The Securities and Exchange Commission just hit an Iowa financial firm for poor cybersecurity, giving us another example of the policies and procedures firms should be implementing if they want to stay on the right side of this risk.
The firm, Voya Financial Advisors, agreed to pay a $1 million penalty (without admitting any wrongdoing, naturally). The SEC had charged VFA with violating the Safeguards Rule and the Identity Theft Red Flags Rule, which are designed to protect confidential customer information and protect customers from the risk of identity theft. This is the first SEC enforcement action charging violations of the Identity Theft Red Flags Rule.
What happened? According to the SEC complaint, VFA used an online portal to let independent sales reps access customer data. The portal itself was maintained by VFA’s parent, Voya Financial; the sales reps were independent contractors rather than VFA employees.
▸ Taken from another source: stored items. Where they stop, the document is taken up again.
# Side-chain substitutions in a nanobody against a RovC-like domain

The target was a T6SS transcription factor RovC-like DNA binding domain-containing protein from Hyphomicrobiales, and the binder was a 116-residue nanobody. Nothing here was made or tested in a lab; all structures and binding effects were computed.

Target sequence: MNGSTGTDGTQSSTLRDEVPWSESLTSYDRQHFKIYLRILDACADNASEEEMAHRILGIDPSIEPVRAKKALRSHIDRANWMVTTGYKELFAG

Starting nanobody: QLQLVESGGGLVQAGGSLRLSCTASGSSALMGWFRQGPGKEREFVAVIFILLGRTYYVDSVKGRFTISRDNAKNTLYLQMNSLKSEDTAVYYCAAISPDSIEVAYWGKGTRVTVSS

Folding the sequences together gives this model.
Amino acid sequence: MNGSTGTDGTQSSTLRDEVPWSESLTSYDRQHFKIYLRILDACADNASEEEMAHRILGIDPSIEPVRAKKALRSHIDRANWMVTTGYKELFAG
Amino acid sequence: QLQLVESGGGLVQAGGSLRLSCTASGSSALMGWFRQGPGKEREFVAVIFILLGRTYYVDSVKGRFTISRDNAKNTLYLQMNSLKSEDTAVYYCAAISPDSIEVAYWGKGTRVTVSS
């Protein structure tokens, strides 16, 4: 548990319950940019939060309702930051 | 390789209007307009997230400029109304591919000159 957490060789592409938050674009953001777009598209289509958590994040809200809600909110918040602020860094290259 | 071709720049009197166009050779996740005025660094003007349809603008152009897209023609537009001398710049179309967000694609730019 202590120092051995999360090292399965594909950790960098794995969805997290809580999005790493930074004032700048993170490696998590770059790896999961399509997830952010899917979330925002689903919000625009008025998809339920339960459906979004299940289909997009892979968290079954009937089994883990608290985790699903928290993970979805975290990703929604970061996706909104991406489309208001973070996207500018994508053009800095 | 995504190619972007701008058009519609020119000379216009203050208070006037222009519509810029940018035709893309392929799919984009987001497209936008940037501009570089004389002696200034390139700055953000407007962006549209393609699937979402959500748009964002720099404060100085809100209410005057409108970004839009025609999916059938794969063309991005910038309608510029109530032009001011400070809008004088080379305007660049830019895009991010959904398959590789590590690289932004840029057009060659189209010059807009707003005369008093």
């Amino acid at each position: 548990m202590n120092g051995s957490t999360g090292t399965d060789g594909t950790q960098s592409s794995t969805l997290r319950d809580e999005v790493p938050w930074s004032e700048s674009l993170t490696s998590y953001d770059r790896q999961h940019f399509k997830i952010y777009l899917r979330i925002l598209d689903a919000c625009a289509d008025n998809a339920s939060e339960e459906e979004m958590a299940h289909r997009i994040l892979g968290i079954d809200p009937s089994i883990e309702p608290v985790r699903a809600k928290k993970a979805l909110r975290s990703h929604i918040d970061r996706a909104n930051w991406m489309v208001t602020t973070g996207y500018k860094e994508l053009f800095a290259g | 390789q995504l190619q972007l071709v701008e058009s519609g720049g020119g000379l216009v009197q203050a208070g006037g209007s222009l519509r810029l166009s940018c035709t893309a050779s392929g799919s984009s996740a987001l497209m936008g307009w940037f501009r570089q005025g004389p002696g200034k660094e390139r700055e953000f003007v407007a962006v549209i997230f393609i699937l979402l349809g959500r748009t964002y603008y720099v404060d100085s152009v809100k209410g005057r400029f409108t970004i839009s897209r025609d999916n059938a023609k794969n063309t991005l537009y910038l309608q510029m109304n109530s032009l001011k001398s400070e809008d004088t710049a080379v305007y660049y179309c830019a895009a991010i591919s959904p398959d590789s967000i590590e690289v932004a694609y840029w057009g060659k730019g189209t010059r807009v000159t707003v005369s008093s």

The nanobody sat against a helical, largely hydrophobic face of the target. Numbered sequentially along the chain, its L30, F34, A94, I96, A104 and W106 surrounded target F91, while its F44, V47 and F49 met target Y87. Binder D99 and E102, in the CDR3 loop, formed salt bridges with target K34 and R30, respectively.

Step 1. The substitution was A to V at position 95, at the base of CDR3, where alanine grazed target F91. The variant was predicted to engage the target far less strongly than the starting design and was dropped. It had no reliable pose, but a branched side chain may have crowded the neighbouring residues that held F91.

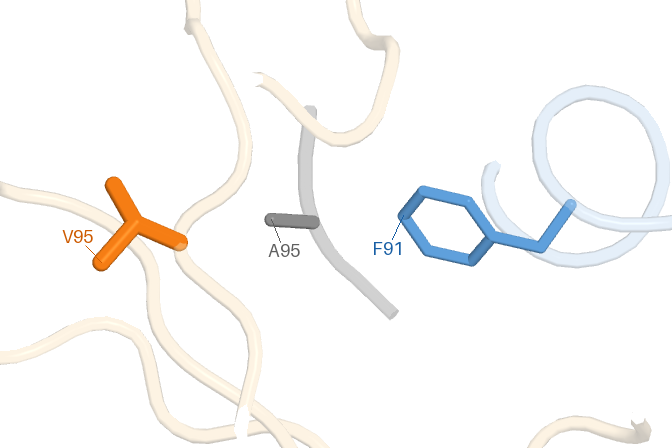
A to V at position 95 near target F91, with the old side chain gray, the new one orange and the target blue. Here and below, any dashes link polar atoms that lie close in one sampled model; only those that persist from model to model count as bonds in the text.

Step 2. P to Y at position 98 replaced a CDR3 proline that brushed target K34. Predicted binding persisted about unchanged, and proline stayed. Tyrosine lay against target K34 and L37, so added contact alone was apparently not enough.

VFA ran that system from 2013 to 2017. For six days in April 2016, hackers called VFA’s support line three times pretending to be contracted sales reps, and duped VFA into resetting the contractors’ passwords. Once the hackers had those reset passwords, they logged into VFA’s systems and absconded with the personal data of 5,600 VFA customers. The hackers also used the customer data to create new customer profiles and steal sensitive documents from three individuals.
It gets worse. After the first bogus phone call to reset contractors’ passwords, the legitimate contractor called VFA to warn the firm that he hadn’t requested a password reset. VFA tried to address that incident, but employees still fell for the second and third bogus calls. And two of the three calls came from phone numbers VFA had previously flagged a suspicious.
Where the Violation Happened
The Safeguards Rule requires broker-dealers and registered investment advisers to have written policies and procedures to protect customer records and information. What those policies and procedures must accomplish is worth quoting directly from the SEC, with emphasis added by me:
Those policies and procedures must be reasonably designed to: (1) insure the security and confidentiality of customer records and information; (2) protect against any anticipated threats or hazards to the security or integrity of customer records and information; and (3) protect against unauthorized access to or use of customer records or information that could result in substantial harm or inconvenience to any customer.
VFA had already encountered this particular scam previously, including the same questionable phone numbers. So what might have been a reasonably designed policy then, at the time of the prior attack, would no longer be a reasonably designed policy now, during a second attack.
The Identity Theft Red Flags Rule says a company’s cybersecurity policies and procedures should be “updated periodically to reflect changes in risks to customers from identity theft.” VFA did adopt an Identity Theft Program in 2009, but hadn’t updated it since then — including through the hackers’ attempts to steal data.
This is an important point. The cybersecurity risk itself had not changed: hackers, posing as contractors, calling the service line looking to reset passwords. But VFA’s awareness of the risk had changed, so VFA could have revised its policies and procedures to make them better designed for the risk VFA knew it had. That’s what VFA failed to do.
This enforcement action underlines the importance of regular risk assessments — ones that incorporate any new understanding of a risk that you’ve gained, to assure that your control design stays current with the threat. That’s what the Safeguard and Identity Theft rules require.
‘Reasonable’ Cybersecurity Procedures
How much better designed should controls be? What is “reasonable” improvement to control design as your understanding of a risk evolves? That depends on each firm’s circumstances.
One example: a firm could require its sales reps to use two-factor authentication for password resets. “Thank you for calling. We’re going to text a four-digit code to the cell phone we have on record for you. Read that code back to us before we send you a reset email.” That sort of thing. (As we’ve noted previously, two-factor authentication is an important security feature companies aren’t using nearly enough.)
While VFA did use two-factor authentication for employees, it did not use TFA for contractors who were calling to reset passwords. Which brings us to another dimension this case calls out: the challenge of third-party oversight and responsibility in modern corporate enterprises.
This enforcement action underlines the importance of regular risk assessments — ones that incorporate any new understanding of a risk that you’ve gained, to assure that your control design stays current with the threat.
For example, the sales reps were independent contractors who accessed VFA data remotely, but VFA had no controls to terminate those sessions if, say, the contractor had been inactive for 15 minutes. Then again, Voya Financial maintained the online portal itself, so VFA had no cybersecurity team of its own who could argue for stronger policies more forcefully. To a certain extent, VFA was caught in between two other third parties, rather than part of one larger organization that might have perceived and addressed cybersecurity more holistically.
And some of this predicament clearly was VFA’s own fault, because its written policies and procedures weren’t complete. For example, VFA kept a list of questionable phone numbers connected to hackers (good), and employees referred to that list regularly (better), but VFA had no written policy that employees should use that list (bad).
SEC chairman Jay Clayton often says cybersecurity is one of his top priorities — and while he doesn’t see much sense in imposing monetary penalties simply because a breach happens, he is open to penalties for firms that don’t stay current with their risks.
“Stay current” means understanding your regulatory requirements, and reassessing your controls based upon new cybersecurity risk information. That didn’t happen at VFA, so here we are.